*** Available data ***

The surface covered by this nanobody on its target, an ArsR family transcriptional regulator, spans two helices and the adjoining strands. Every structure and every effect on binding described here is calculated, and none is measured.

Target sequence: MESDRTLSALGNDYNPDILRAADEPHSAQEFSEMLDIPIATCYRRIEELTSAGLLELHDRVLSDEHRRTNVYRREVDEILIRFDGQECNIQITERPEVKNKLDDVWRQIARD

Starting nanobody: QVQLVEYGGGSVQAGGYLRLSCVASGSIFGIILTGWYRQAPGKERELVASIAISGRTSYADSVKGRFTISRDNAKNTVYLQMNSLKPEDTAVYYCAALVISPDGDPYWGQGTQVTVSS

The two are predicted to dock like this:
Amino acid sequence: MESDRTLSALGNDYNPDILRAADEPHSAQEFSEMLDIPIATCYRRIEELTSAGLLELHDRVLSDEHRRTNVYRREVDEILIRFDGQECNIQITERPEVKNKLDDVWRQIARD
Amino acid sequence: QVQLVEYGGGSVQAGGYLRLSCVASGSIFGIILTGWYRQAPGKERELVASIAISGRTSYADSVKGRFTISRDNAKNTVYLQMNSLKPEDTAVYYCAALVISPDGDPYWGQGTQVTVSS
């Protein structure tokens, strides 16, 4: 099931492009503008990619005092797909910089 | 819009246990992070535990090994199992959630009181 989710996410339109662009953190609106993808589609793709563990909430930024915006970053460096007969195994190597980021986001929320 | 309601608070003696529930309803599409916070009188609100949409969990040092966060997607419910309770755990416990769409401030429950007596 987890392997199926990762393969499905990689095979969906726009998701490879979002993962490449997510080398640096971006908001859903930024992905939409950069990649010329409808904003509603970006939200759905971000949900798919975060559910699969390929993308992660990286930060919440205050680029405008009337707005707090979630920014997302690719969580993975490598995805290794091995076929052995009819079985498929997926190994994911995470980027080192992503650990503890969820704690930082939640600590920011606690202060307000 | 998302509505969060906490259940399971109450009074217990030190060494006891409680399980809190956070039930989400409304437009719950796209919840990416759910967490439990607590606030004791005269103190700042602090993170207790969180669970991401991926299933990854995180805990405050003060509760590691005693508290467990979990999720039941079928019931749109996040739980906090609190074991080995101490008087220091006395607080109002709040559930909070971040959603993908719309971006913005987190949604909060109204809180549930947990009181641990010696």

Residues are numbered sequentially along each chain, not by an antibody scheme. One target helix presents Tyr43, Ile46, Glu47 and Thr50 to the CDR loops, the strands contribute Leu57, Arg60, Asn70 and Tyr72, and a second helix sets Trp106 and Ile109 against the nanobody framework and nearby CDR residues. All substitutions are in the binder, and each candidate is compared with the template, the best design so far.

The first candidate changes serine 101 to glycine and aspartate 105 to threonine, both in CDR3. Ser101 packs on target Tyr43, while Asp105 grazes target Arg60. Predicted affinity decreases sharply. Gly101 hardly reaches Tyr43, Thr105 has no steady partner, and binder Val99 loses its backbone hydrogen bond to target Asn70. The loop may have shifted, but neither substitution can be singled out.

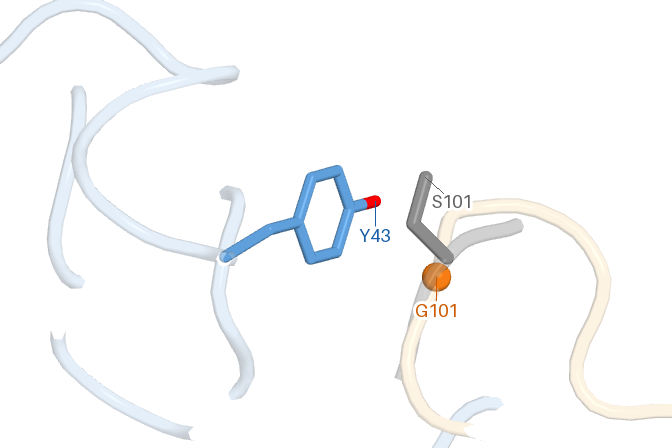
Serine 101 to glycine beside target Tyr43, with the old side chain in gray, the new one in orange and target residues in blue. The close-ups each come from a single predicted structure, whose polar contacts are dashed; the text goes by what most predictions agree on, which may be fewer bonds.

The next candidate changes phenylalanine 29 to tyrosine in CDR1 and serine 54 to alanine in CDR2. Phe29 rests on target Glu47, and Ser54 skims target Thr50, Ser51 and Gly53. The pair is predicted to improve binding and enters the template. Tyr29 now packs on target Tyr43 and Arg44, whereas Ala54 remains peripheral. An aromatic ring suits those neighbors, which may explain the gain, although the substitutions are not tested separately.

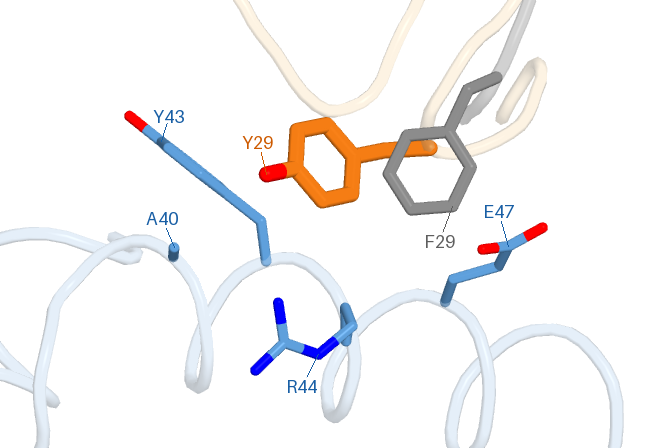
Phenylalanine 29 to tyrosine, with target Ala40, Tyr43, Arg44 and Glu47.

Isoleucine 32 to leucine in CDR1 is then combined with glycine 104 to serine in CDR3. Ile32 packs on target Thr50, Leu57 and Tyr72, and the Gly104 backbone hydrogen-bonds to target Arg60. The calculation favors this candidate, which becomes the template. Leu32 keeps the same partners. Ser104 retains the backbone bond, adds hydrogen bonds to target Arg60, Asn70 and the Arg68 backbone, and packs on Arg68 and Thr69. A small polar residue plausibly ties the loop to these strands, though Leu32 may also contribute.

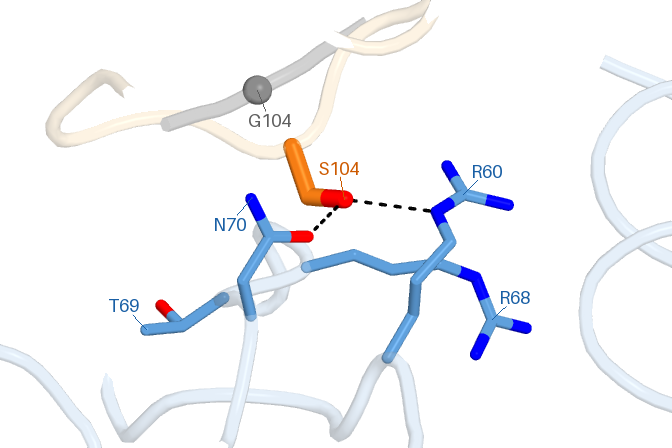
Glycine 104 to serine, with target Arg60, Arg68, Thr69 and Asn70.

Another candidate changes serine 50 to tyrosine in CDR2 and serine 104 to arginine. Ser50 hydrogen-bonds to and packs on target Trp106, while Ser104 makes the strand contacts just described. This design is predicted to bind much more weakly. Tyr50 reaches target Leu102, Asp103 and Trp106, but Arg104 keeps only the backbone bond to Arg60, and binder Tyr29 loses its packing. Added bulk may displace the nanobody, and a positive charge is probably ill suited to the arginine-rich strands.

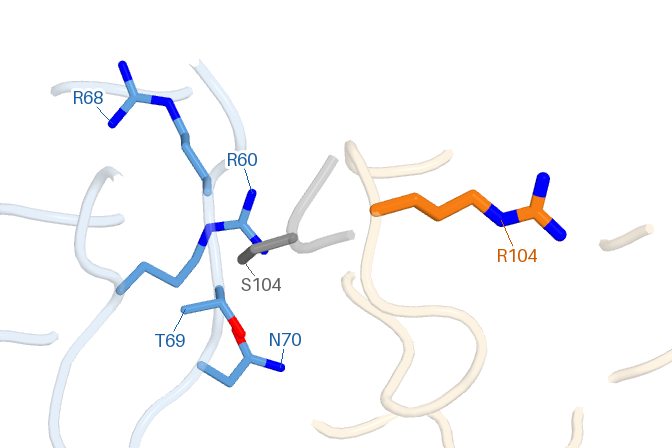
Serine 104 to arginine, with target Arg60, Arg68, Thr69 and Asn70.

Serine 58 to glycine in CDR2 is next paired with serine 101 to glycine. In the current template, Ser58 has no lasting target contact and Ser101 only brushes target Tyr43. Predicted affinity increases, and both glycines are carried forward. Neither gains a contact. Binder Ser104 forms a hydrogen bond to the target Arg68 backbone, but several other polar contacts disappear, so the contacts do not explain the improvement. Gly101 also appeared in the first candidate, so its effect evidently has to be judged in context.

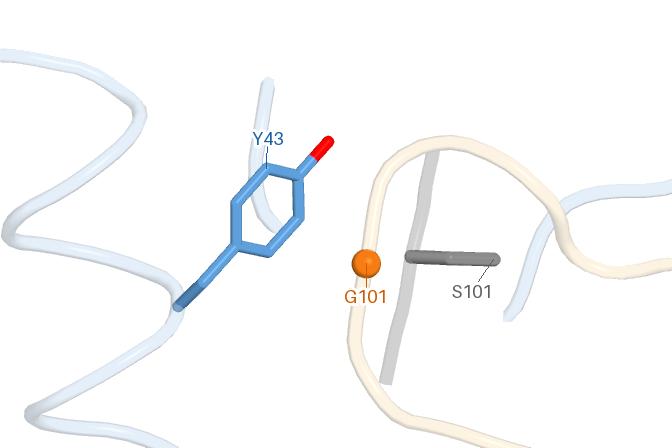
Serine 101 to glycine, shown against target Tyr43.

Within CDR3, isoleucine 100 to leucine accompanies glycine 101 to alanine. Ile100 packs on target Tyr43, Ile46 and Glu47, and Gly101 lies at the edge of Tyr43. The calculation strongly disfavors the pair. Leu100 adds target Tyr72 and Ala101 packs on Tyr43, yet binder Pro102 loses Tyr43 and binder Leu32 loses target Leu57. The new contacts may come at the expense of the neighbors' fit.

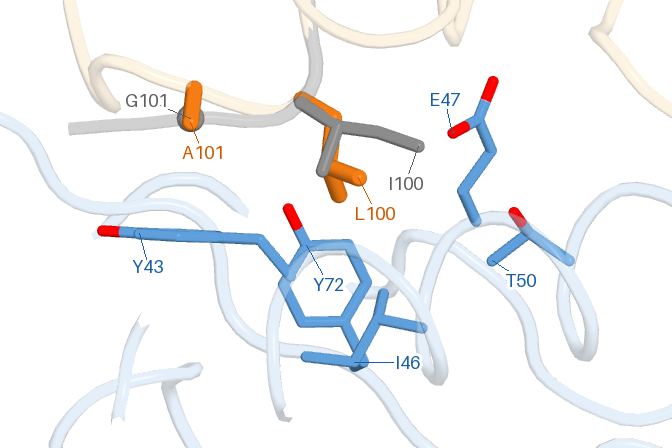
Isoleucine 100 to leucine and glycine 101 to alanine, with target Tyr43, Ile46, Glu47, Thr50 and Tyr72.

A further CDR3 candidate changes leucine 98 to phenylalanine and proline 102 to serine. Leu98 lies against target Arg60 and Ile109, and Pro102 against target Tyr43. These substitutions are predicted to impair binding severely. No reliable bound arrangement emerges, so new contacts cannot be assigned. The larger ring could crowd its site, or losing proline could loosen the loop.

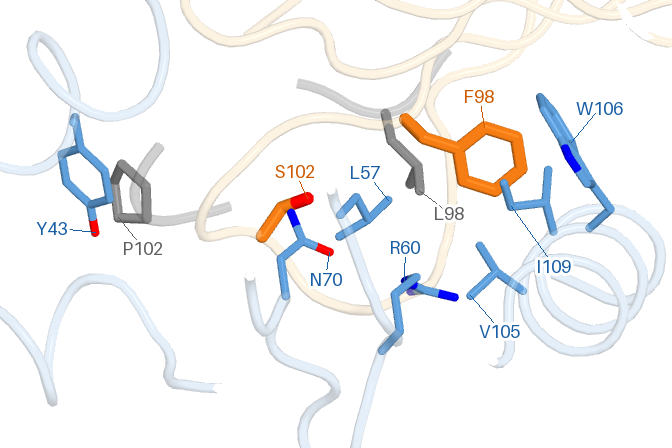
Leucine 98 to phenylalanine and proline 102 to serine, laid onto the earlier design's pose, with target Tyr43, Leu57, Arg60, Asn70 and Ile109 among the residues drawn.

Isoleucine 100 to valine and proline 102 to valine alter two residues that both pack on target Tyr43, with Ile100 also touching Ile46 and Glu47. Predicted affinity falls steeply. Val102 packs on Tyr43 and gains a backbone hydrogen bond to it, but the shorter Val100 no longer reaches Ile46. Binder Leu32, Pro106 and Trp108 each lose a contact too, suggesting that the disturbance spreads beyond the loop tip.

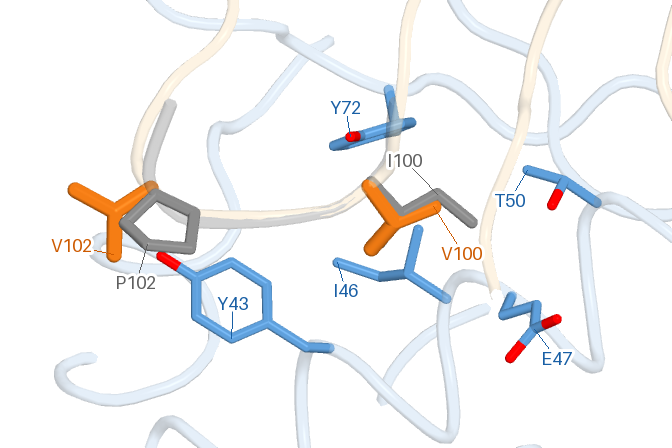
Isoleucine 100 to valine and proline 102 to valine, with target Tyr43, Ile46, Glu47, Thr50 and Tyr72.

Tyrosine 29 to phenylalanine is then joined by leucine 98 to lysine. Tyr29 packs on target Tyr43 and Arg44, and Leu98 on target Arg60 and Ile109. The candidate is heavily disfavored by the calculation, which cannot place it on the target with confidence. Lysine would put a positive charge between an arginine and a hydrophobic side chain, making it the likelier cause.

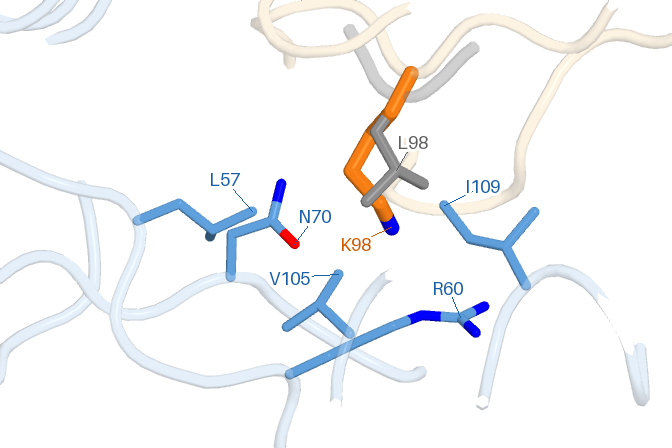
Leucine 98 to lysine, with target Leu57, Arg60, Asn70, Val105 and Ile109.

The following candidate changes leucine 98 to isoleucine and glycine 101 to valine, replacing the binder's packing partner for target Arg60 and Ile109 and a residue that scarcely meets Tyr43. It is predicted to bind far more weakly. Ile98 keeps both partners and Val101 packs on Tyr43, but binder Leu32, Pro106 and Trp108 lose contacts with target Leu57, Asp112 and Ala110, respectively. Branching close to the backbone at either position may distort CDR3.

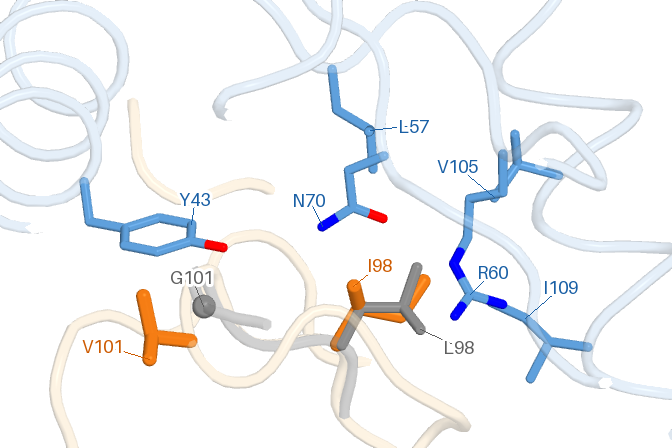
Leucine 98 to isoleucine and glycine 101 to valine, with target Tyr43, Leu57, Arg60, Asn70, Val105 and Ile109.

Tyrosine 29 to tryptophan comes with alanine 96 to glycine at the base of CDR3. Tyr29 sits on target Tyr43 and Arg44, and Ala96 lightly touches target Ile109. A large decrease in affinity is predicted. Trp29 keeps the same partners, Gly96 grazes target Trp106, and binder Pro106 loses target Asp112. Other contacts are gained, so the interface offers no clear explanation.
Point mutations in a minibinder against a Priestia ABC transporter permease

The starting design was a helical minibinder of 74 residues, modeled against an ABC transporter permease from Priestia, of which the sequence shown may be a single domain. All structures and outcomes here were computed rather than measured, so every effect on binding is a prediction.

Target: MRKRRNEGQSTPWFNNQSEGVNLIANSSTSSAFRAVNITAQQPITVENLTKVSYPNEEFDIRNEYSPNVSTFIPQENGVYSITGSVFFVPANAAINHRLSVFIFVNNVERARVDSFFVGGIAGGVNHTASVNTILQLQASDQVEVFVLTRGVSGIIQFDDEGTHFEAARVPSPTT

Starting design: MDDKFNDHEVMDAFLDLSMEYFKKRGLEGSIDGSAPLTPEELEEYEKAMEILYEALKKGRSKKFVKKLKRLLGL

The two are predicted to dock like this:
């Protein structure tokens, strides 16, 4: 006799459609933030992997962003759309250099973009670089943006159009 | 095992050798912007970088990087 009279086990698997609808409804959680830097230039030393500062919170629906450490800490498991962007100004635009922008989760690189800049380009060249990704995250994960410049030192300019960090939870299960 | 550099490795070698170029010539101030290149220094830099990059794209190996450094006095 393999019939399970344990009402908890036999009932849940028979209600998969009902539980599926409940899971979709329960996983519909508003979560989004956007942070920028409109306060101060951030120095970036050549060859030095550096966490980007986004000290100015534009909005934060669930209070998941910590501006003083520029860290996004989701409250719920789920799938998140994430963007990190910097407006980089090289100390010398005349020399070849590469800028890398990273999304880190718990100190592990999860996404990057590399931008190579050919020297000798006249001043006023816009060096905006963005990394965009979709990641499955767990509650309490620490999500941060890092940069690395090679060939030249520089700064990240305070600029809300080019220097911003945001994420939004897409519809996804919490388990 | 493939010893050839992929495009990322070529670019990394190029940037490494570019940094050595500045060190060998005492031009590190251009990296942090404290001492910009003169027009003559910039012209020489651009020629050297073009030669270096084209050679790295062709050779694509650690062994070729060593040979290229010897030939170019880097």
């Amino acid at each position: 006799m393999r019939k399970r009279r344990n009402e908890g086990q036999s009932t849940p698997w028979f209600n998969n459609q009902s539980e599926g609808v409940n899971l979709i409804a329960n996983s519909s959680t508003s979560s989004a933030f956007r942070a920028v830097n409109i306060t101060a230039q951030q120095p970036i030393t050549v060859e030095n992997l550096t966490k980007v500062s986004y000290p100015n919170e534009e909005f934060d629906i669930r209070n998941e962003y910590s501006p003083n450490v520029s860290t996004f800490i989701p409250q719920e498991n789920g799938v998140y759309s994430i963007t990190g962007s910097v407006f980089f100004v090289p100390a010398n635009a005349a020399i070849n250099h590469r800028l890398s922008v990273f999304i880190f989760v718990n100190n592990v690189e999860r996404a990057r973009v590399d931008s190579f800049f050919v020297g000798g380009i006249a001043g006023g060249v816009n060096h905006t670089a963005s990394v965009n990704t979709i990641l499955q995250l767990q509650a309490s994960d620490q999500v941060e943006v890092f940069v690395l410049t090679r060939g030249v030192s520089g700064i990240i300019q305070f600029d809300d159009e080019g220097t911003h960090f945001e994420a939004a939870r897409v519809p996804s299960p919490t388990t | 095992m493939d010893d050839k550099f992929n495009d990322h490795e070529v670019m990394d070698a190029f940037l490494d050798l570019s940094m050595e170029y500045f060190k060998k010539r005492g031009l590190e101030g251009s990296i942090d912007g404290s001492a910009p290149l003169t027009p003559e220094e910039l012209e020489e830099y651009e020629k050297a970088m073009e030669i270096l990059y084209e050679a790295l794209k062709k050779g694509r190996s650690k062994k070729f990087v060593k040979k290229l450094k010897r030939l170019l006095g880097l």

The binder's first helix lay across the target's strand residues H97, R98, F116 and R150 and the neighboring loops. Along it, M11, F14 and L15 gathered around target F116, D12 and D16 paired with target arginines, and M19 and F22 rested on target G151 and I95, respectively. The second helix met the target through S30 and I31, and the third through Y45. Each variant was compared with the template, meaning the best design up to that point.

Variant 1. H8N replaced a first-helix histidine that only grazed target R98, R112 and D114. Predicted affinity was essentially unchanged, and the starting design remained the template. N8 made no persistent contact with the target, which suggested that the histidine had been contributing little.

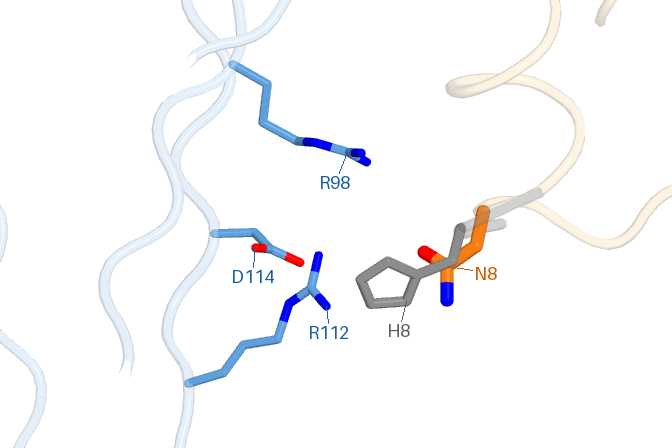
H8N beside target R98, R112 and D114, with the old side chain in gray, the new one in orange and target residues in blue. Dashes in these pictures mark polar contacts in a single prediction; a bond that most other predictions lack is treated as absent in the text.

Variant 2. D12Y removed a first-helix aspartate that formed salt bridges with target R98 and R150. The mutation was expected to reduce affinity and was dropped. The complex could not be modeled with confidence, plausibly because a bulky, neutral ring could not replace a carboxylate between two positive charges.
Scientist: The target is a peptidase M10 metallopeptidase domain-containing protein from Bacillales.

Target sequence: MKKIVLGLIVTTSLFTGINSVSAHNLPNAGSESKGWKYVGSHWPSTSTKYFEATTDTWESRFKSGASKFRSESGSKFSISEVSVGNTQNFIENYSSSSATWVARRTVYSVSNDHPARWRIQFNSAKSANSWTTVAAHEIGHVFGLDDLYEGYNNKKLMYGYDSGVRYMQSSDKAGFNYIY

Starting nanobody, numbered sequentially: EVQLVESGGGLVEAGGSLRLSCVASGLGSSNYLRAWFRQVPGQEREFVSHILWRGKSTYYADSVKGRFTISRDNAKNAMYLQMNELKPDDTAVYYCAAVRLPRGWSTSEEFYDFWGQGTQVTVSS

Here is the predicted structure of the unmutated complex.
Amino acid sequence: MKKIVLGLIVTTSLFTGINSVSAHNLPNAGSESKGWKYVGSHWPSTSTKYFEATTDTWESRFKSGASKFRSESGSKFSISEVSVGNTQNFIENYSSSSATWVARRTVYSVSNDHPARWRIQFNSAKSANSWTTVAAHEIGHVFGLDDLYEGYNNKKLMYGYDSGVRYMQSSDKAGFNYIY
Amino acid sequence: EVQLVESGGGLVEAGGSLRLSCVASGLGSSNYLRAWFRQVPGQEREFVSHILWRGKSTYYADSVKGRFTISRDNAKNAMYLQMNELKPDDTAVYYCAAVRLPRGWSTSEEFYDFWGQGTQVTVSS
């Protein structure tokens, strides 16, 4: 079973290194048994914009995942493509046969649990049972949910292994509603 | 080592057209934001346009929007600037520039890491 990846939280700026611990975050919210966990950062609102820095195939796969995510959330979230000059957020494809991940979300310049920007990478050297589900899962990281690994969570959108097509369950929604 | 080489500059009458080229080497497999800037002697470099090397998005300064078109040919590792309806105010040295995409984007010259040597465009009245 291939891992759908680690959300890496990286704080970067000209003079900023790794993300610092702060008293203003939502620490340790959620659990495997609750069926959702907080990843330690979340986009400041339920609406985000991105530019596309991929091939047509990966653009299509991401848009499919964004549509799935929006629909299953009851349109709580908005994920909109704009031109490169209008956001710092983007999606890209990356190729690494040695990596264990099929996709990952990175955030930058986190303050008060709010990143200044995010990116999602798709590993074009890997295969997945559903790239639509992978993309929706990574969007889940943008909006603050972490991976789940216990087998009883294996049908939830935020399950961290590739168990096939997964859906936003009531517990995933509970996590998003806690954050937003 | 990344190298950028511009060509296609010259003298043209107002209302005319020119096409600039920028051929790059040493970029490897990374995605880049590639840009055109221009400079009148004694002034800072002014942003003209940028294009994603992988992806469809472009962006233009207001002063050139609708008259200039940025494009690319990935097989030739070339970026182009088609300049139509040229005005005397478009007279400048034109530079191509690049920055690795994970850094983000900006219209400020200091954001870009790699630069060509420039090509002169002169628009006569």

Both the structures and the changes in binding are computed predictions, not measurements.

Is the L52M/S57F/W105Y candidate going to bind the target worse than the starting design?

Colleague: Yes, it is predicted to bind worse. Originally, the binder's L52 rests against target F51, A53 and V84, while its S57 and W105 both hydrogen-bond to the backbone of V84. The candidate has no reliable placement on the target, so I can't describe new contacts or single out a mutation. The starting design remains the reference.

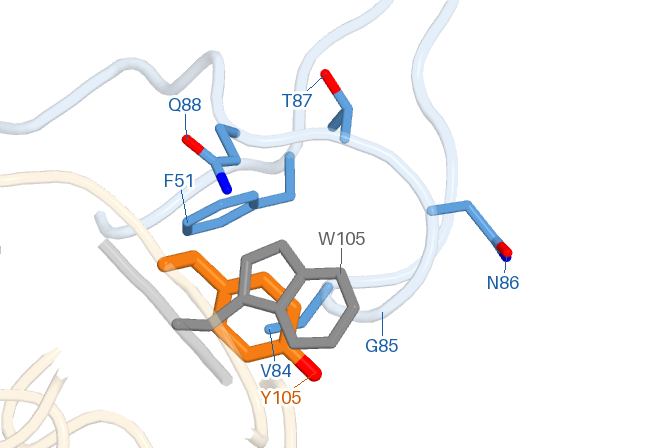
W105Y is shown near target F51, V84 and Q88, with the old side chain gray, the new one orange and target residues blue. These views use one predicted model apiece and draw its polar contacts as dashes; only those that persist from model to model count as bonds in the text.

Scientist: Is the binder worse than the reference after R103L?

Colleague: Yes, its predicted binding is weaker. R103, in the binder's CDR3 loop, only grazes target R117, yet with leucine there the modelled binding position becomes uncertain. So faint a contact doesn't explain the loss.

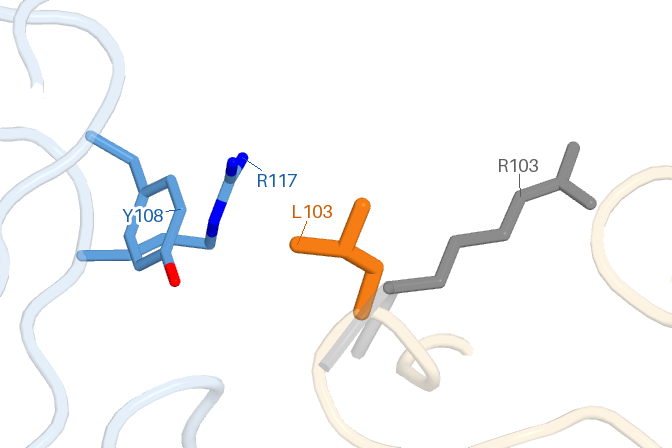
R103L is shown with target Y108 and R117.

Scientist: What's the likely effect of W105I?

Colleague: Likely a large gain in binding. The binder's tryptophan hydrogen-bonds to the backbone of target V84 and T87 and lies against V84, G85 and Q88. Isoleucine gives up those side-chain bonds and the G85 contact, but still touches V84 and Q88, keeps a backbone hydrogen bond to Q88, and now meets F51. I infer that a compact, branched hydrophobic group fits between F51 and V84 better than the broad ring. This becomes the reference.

*** End of Available data ***

▸ Work task: I'd like the lines above repeated exactly, from the one that contains "Tyrosine 29 to phenylalanine" through the one that contains "The starting design was", with no pictures.

▸ Problem solution:
Tyrosine 29 to phenylalanine is then joined by leucine 98 to lysine. Tyr29 packs on target Tyr43 and Arg44, and Leu98 on target Arg60 and Ile109. The candidate is heavily disfavored by the calculation, which cannot place it on the target with confidence. Lysine would put a positive charge between an arginine and a hydrophobic side chain, making it the likelier cause.

Leucine 98 to lysine, with target Leu57, Arg60, Asn70, Val105 and Ile109.

The following candidate changes leucine 98 to isoleucine and glycine 101 to valine, replacing the binder's packing partner for target Arg60 and Ile109 and a residue that scarcely meets Tyr43. It is predicted to bind far more weakly. Ile98 keeps both partners and Val101 packs on Tyr43, but binder Leu32, Pro106 and Trp108 lose contacts with target Leu57, Asp112 and Ala110, respectively. Branching close to the backbone at either position may distort CDR3.

Leucine 98 to isoleucine and glycine 101 to valine, with target Tyr43, Leu57, Arg60, Asn70, Val105 and Ile109.

Tyrosine 29 to tryptophan comes with alanine 96 to glycine at the base of CDR3. Tyr29 sits on target Tyr43 and Arg44, and Ala96 lightly touches target Ile109. A large decrease in affinity is predicted. Trp29 keeps the same partners, Gly96 grazes target Trp106, and binder Pro106 loses target Asp112. Other contacts are gained, so the interface offers no clear explanation.
Point mutations in a minibinder against a Priestia ABC transporter permease

The starting design was a helical minibinder of 74 residues, modeled against an ABC transporter permease from Priestia, of which the sequence shown may be a single domain. All structures and outcomes here were computed rather than measured, so every effect on binding is a prediction.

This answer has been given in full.